In a speech delivered last night in Scotland, the Governor of the Bank of England, Mervyn King, stressed his feeling that – now that banks had been rescued by the government – they needed to slim down and hive off retail operations from riskier ones. Here are some key extracts and a link to the full text.
In a speech delivered last night in Scotland, the Governor of the Bank of England, Mervyn King, stressed his feeling that – now that banks had been rescued by the government – they needed to slim down and hive off retail operations from riskier ones. Here are some key extracts and a link to the full text.
WHY WERE BANKS willing to take risks that proved so damaging both to themselves and the rest of the economy? One of the key reasons – mentioned by market participants in conversations before the crisis hit – is that the incentives to manage risk and to increase leverage were distorted by the implicit support or guarantee provided by government to creditors of banks that were seen as “too important to fail”. Such banks could raise funding more cheaply and expand faster than other institutions. They had less incentive than others to guard against tail risk. Banks and their creditors knew that if they were sufficiently important to the economy or the rest of the financial system, and things went wrong, the government would always stand behind them.

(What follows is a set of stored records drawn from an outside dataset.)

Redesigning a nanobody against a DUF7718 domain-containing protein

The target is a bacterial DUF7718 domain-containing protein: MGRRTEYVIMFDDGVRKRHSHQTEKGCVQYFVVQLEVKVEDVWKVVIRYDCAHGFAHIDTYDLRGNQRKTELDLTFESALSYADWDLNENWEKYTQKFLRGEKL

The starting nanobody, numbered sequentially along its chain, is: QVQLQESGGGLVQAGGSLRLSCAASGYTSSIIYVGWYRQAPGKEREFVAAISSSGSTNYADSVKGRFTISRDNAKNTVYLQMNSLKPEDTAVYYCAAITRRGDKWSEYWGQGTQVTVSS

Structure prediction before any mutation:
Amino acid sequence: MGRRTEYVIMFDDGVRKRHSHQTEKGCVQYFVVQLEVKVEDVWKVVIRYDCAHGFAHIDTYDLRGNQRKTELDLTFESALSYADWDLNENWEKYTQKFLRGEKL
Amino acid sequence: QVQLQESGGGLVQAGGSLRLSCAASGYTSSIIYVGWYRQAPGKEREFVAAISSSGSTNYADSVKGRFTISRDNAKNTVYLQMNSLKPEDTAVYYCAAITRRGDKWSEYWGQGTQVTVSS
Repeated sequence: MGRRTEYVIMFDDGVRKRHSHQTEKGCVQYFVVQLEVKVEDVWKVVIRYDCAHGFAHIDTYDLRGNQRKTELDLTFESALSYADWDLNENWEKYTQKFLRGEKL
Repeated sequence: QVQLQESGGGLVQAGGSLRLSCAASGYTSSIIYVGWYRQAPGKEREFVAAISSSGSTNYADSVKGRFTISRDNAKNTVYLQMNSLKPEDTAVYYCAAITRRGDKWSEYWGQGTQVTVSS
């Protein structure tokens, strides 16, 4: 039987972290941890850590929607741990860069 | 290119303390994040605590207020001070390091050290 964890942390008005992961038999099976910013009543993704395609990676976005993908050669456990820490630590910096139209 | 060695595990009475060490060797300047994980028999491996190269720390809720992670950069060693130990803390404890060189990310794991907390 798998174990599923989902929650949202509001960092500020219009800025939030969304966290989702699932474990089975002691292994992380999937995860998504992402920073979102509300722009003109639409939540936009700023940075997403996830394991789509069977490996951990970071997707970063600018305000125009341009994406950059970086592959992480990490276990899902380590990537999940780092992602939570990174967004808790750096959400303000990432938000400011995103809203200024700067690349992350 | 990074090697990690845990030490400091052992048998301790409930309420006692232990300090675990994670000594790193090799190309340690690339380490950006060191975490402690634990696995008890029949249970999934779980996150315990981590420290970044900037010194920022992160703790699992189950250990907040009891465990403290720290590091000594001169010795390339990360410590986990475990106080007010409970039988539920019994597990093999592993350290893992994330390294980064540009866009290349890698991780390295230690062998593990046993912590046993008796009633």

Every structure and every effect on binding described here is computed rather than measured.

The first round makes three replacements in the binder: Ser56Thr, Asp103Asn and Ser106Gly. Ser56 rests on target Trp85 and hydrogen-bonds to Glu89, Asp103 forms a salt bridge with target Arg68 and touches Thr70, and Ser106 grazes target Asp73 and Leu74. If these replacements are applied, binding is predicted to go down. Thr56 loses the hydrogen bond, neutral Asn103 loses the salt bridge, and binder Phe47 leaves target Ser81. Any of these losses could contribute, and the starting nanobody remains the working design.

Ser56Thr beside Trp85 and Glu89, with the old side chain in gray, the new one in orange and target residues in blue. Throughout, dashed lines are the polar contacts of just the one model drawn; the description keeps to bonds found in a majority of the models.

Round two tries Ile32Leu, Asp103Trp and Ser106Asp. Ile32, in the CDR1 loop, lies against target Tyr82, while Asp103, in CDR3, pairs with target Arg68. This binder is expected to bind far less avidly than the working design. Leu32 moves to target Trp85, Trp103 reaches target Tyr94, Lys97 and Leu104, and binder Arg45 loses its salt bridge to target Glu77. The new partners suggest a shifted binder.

And they were right.
The sheer scale of support to the banking sector is breathtaking. In the UK, in the form of direct or guaranteed loans and equity investment, it is not far short of a trillion (that is, one thousand billion) pounds, close to two-thirds of the annual output of the entire economy. To paraphrase a great wartime leader, never in the field of financial endeavour has so much money been owed by so few to so many. And, one might add, so far with little real reform.
—
TO REDUCE THE likelihood of failure, regulators can impose capital requirements on a wide range of financial institutions related to the risks they are taking. This is the current approach underpinned by the Basel regime. In essence, it makes banks build a buffer against adverse events. It has attractions but also problems. First, capital requirements reduce, but not eliminate, the need for taxpayers to provide catastrophe insurance. Second, the “riskiness” of a bank’s activities and the liquidity of its funding can change suddenly and radically as market expectations shift. This means that what appeared to be an adequate capital or liquidity cushion one day appears wholly inadequate the next.

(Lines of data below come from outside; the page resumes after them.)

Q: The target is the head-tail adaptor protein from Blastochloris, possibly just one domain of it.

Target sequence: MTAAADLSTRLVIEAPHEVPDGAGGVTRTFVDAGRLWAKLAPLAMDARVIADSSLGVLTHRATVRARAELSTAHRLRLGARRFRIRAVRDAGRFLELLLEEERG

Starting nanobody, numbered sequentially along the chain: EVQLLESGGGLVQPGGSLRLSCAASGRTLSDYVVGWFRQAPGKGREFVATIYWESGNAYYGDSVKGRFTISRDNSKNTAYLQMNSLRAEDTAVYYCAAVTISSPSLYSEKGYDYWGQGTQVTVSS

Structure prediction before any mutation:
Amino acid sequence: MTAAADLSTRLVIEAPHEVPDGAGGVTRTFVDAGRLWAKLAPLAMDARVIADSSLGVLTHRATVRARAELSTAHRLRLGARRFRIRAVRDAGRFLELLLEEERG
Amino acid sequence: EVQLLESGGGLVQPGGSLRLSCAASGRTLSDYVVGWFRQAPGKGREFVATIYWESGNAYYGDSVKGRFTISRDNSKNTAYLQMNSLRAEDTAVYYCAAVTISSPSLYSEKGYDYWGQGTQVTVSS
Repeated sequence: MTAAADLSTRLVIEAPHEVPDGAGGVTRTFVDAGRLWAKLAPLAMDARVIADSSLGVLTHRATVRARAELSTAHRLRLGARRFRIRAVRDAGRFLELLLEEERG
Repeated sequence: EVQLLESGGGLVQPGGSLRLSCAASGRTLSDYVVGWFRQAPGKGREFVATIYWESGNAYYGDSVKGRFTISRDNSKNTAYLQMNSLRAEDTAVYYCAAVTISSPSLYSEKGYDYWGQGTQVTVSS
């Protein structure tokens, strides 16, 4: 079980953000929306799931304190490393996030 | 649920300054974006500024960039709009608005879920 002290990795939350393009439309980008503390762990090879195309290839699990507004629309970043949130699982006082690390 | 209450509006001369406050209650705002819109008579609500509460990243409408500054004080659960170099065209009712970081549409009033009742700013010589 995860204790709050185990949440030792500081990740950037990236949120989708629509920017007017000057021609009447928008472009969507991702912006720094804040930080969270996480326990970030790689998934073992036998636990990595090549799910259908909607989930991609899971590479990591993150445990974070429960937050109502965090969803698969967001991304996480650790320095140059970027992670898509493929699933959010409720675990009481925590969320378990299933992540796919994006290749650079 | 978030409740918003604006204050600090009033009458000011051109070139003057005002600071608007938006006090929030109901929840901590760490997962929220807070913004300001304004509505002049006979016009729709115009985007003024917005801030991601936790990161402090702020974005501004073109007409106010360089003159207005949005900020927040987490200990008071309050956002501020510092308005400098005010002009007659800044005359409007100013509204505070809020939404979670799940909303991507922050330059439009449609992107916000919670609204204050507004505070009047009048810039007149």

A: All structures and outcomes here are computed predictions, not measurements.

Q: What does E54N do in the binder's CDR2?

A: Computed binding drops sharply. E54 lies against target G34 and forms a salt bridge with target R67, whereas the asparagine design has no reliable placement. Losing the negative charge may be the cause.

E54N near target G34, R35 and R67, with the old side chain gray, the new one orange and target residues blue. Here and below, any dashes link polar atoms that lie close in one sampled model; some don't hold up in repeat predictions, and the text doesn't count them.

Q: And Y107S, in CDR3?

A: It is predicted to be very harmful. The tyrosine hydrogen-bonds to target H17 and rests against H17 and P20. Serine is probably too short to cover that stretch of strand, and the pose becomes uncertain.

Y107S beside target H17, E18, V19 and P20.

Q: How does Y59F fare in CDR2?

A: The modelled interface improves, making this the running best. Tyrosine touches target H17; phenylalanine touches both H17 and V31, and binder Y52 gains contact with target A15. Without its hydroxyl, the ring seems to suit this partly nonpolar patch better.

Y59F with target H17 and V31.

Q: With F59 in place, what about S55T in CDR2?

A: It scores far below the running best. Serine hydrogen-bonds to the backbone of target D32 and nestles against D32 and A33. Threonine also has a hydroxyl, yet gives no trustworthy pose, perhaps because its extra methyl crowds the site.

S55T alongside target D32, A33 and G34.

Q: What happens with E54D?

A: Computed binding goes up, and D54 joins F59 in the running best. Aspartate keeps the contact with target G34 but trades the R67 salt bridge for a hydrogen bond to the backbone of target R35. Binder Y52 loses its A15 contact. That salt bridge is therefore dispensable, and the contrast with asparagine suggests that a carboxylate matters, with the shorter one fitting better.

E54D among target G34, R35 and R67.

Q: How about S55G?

Indeed, the Achilles heel of the Basel regime is the assumption that there is a constant capital ratio which delivers the desired degree of stability of the banking system.
—
THE SECOND APPROACH rejects the idea that some institutions should be allowed to become “too important to fail”. Instead of asking who should perform what regulation, it asks why we regulate banks. It draws a clear distinction between different activities that banks undertake. The banking system provides two crucial services to the rest of the economy: providing companies and households a ready means by which they can make payments for goods and services and intermediating flows of savings to finance investment. Those are the utility aspects of banking where we all have a common interest in ensuring continuity of service. And for this reason they are quite different in nature from some of the riskier financial activities that banks undertake, such as proprietary trading.
In other industries we separate those functions that are utility in nature – and are regulated – from those that can safely be left to the discipline of the market. The second approach adapts those insights to the regulation of banking. At one end of the spectrum is the proposal for “narrow banks”, recently revived by John Kay, which would separate totally the provision of payments services from the creation of risky assets. In that way deposits are guaranteed. At the other is the proposal in the G30 report by Paul Volcker, former Chairman of the Federal Reserve, to separate proprietary trading from retail banking. The common element is the aim of restricting government guarantees to utility banking.

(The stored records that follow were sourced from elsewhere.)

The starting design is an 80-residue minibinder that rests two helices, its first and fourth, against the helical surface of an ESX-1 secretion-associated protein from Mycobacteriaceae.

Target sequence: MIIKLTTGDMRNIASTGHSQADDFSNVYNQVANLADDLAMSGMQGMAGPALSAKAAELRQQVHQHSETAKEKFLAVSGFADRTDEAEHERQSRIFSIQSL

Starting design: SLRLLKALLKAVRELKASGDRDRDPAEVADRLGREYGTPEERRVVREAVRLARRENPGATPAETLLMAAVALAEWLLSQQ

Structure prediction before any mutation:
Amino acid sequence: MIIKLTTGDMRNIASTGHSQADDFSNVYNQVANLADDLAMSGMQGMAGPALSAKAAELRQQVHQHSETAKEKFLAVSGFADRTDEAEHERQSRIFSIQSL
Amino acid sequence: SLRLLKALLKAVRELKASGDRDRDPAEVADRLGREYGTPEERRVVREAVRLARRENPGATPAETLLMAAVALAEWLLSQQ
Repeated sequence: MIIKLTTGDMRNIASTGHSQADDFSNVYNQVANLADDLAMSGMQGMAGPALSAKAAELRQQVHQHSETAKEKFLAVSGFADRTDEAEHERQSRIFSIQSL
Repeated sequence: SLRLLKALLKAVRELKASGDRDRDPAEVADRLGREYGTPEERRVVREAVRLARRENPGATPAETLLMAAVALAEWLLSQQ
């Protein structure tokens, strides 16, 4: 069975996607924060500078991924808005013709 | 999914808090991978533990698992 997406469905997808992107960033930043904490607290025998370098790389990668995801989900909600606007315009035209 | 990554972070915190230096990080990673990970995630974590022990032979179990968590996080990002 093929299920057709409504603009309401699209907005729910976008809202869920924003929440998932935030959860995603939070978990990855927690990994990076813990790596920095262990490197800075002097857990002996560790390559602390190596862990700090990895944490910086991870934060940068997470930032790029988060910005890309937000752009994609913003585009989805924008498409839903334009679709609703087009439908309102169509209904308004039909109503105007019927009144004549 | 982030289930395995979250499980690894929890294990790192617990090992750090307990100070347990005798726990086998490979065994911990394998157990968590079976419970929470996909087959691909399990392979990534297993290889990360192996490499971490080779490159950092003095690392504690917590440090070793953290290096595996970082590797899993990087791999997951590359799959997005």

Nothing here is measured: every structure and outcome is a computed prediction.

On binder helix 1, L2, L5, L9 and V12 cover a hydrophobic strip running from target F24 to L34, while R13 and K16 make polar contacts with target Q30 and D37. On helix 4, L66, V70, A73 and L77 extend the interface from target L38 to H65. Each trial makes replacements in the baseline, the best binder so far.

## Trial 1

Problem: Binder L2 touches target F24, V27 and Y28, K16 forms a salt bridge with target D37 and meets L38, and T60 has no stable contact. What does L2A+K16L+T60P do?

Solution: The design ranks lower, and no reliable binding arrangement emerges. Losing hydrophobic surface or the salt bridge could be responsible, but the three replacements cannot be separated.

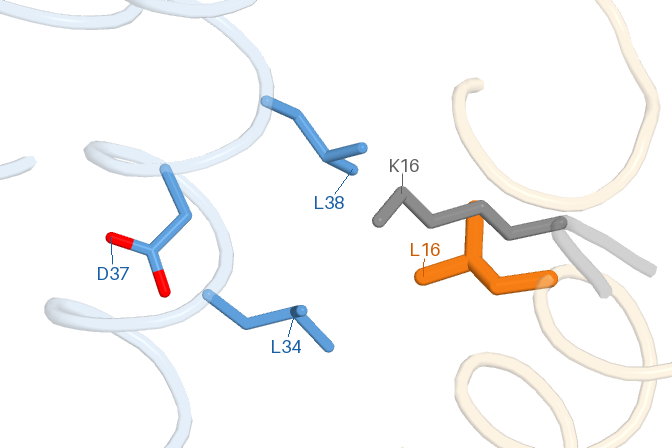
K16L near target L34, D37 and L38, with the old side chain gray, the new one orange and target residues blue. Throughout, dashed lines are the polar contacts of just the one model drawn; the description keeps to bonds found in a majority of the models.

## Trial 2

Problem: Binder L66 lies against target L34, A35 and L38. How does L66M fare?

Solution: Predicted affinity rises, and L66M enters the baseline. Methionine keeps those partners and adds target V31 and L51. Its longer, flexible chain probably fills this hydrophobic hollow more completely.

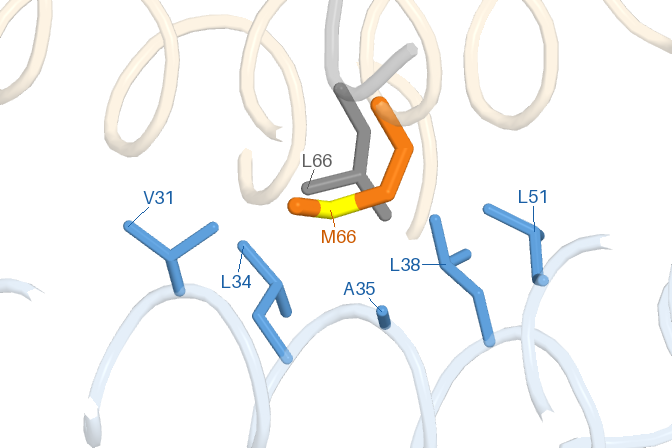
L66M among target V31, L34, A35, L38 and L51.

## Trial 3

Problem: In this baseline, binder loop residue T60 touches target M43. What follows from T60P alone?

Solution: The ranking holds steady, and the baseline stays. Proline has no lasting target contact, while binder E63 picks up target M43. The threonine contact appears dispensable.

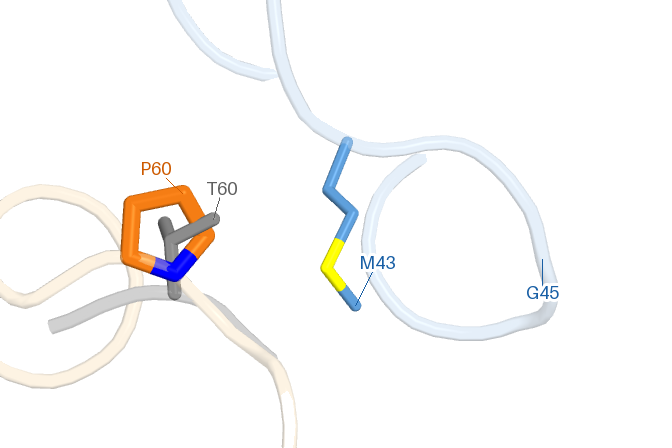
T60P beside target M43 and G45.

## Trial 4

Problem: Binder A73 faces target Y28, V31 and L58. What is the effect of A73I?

There are those who claim that such proposals are impractical. It is hard to see why. Existing prudential regulation makes distinctions between different types of banking activities when determining capital requirements. What does seem impractical, however, are the current arrangements. Anyone who proposed giving government guarantees to retail depositors and other creditors, and then suggested that such funding could be used to finance highly risky and speculative activities, would be thought rather unworldly. But that is where we now are.